Introduction / History
The Avau people live on the southern coast and islands of West New Britain. Their vernacular language, Avau, has two dialects, but most adults can understand both dialects without any problems. Ten villages in all speak Avau. The total population of these villages is approximately 1,500 people.
They make their living by selling produce and goods to their neighbors, especially within the language area, and other travelers. Copra, which is made out of coconuts, is their only cash crop. Produce and animals such as greens, sweet potatoes, fish, pigs and coconuts are also sold within the villages. The Avau people must rely on personal sales as there are no trade stores within the language boundaries. Only a few Avau people have found work with a timber company located to the west of Gasmata.
Water travel is used frequently by the Avau people, due to their location. Canoes are the most widely used mode of transportation, and dinghies are used occasionally. Travel by air is highly rare, but travel on foot is common.

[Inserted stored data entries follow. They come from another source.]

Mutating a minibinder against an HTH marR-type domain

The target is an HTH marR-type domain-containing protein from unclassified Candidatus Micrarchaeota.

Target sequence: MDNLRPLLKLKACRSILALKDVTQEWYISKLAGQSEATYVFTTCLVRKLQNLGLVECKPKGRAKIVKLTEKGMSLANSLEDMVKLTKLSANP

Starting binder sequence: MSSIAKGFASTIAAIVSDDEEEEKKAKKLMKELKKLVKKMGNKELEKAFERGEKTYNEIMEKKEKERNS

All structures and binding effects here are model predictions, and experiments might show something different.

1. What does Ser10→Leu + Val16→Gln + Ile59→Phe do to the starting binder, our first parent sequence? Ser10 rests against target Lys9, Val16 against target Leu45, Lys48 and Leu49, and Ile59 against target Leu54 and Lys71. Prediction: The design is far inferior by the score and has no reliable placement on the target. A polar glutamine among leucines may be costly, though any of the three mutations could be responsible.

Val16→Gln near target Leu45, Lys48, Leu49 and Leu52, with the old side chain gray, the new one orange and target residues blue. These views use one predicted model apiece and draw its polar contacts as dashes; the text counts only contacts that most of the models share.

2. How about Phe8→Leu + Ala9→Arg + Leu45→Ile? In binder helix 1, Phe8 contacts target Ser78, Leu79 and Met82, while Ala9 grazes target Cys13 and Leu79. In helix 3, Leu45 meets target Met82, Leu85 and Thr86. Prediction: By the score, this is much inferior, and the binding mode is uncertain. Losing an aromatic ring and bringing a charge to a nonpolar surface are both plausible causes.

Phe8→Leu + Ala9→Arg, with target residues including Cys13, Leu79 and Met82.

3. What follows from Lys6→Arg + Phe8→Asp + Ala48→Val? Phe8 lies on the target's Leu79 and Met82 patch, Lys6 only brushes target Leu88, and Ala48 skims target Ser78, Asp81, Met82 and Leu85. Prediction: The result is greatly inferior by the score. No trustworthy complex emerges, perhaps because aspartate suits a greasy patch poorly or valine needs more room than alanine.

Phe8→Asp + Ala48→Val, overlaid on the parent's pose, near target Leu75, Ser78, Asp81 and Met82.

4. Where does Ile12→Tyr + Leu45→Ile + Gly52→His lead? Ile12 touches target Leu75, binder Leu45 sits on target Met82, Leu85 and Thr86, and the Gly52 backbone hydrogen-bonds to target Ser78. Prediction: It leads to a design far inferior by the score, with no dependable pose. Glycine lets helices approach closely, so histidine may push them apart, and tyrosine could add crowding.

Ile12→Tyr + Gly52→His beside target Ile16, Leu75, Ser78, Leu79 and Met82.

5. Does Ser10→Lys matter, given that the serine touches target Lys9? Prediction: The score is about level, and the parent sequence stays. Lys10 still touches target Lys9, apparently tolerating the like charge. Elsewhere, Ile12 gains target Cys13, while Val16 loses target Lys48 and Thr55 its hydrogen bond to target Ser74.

Children and adults alike speak their vernacular language a majority of the time, even if they speak other languages such as English, Tok Pisin, or even a neighboring language.
What Are Their Beliefs?
There are only three churches in the entire Avau language area, two of which are Roman Catholic. The other is the Apostolic Local Church, which began in 2008 and has very limited membership. The Avau people are very interested in having a Bible in their language.